Please retype the data below line for line and leave out every picture.

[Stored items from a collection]
____________________

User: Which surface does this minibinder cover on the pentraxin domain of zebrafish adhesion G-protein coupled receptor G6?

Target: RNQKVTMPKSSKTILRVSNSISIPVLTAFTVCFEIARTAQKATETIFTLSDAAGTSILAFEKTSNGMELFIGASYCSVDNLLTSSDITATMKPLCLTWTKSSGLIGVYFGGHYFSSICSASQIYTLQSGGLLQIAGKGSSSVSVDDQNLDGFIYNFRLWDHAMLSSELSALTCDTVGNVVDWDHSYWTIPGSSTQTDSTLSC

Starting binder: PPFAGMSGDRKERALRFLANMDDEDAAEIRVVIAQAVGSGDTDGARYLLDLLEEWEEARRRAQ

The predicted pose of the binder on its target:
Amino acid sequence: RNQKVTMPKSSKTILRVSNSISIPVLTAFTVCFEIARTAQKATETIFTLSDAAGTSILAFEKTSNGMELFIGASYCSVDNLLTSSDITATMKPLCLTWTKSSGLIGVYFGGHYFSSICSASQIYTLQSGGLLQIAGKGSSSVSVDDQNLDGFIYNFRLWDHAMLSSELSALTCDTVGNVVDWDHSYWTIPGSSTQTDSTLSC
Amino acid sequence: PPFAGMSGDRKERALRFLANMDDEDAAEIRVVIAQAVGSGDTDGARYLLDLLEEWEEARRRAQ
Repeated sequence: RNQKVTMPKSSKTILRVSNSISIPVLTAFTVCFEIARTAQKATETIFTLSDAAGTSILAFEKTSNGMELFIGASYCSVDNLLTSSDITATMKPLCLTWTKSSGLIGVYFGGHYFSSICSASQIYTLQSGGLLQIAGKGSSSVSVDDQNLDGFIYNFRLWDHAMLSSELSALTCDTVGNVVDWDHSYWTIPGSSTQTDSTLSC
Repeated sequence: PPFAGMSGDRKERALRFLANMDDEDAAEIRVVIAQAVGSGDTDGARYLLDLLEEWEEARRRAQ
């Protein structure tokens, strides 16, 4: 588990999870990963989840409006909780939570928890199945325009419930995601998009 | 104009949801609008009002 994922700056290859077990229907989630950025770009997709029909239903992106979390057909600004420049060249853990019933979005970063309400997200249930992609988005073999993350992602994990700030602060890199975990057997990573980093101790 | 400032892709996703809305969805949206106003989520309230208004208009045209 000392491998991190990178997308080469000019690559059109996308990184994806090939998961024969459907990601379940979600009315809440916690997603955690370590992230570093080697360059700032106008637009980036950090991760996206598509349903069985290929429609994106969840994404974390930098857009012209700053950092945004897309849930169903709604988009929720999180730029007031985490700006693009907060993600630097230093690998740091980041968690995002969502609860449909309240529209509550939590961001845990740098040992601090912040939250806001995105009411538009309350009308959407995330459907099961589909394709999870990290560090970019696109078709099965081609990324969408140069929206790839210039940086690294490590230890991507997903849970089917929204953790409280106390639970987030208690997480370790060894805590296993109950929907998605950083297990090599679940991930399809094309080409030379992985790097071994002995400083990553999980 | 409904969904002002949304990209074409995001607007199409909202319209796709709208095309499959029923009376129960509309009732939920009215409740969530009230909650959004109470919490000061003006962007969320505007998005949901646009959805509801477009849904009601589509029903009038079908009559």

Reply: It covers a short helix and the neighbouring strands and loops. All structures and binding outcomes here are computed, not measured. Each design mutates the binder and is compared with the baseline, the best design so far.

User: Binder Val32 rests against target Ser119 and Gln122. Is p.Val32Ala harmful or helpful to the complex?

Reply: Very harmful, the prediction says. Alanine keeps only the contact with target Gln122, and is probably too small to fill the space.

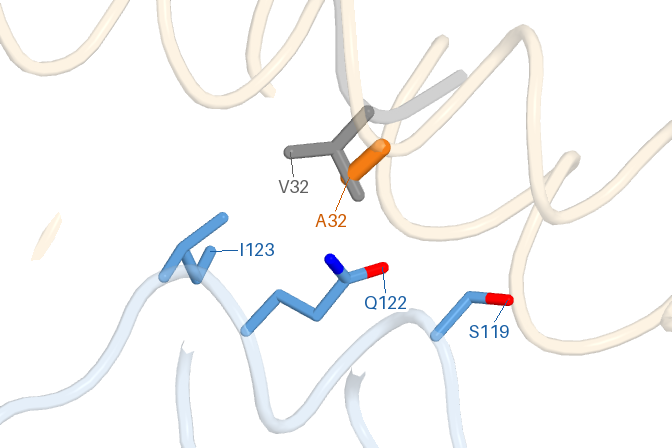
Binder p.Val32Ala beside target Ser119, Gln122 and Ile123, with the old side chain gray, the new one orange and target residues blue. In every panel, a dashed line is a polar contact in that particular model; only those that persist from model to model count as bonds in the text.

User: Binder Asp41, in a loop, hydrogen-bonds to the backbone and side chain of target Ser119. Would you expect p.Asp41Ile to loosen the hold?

____________________

Expected output:
User: Which surface does this minibinder cover on the pentraxin domain of zebrafish adhesion G-protein coupled receptor G6?

Target: RNQKVTMPKSSKTILRVSNSISIPVLTAFTVCFEIARTAQKATETIFTLSDAAGTSILAFEKTSNGMELFIGASYCSVDNLLTSSDITATMKPLCLTWTKSSGLIGVYFGGHYFSSICSASQIYTLQSGGLLQIAGKGSSSVSVDDQNLDGFIYNFRLWDHAMLSSELSALTCDTVGNVVDWDHSYWTIPGSSTQTDSTLSC

Starting binder: PPFAGMSGDRKERALRFLANMDDEDAAEIRVVIAQAVGSGDTDGARYLLDLLEEWEEARRRAQ

The predicted pose of the binder on its target:
Amino acid sequence: RNQKVTMPKSSKTILRVSNSISIPVLTAFTVCFEIARTAQKATETIFTLSDAAGTSILAFEKTSNGMELFIGASYCSVDNLLTSSDITATMKPLCLTWTKSSGLIGVYFGGHYFSSICSASQIYTLQSGGLLQIAGKGSSSVSVDDQNLDGFIYNFRLWDHAMLSSELSALTCDTVGNVVDWDHSYWTIPGSSTQTDSTLSC
Amino acid sequence: PPFAGMSGDRKERALRFLANMDDEDAAEIRVVIAQAVGSGDTDGARYLLDLLEEWEEARRRAQ
Repeated sequence: RNQKVTMPKSSKTILRVSNSISIPVLTAFTVCFEIARTAQKATETIFTLSDAAGTSILAFEKTSNGMELFIGASYCSVDNLLTSSDITATMKPLCLTWTKSSGLIGVYFGGHYFSSICSASQIYTLQSGGLLQIAGKGSSSVSVDDQNLDGFIYNFRLWDHAMLSSELSALTCDTVGNVVDWDHSYWTIPGSSTQTDSTLSC
Repeated sequence: PPFAGMSGDRKERALRFLANMDDEDAAEIRVVIAQAVGSGDTDGARYLLDLLEEWEEARRRAQ
């Protein structure tokens, strides 16, 4: 588990999870990963989840409006909780939570928890199945325009419930995601998009 | 104009949801609008009002 994922700056290859077990229907989630950025770009997709029909239903992106979390057909600004420049060249853990019933979005970063309400997200249930992609988005073999993350992602994990700030602060890199975990057997990573980093101790 | 400032892709996703809305969805949206106003989520309230208004208009045209 000392491998991190990178997308080469000019690559059109996308990184994806090939998961024969459907990601379940979600009315809440916690997603955690370590992230570093080697360059700032106008637009980036950090991760996206598509349903069985290929429609994106969840994404974390930098857009012209700053950092945004897309849930169903709604988009929720999180730029007031985490700006693009907060993600630097230093690998740091980041968690995002969502609860449909309240529209509550939590961001845990740098040992601090912040939250806001995105009411538009309350009308959407995330459907099961589909394709999870990290560090970019696109078709099965081609990324969408140069929206790839210039940086690294490590230890991507997903849970089917929204953790409280106390639970987030208690997480370790060894805590296993109950929907998605950083297990090599679940991930399809094309080409030379992985790097071994002995400083990553999980 | 409904969904002002949304990209074409995001607007199409909202319209796709709208095309499959029923009376129960509309009732939920009215409740969530009230909650959004109470919490000061003006962007969320505007998005949901646009959805509801477009849904009601589509029903009038079908009559």

Reply: It covers a short helix and the neighbouring strands and loops. All structures and binding outcomes here are computed, not measured. Each design mutates the binder and is compared with the baseline, the best design so far.

User: Binder Val32 rests against target Ser119 and Gln122. Is p.Val32Ala harmful or helpful to the complex?

Reply: Very harmful, the prediction says. Alanine keeps only the contact with target Gln122, and is probably too small to fill the space.

Binder p.Val32Ala beside target Ser119, Gln122 and Ile123, with the old side chain gray, the new one orange and target residues blue. In every panel, a dashed line is a polar contact in that particular model; only those that persist from model to model count as bonds in the text.

User: Binder Asp41, in a loop, hydrogen-bonds to the backbone and side chain of target Ser119. Would you expect p.Asp41Ile to loosen the hold?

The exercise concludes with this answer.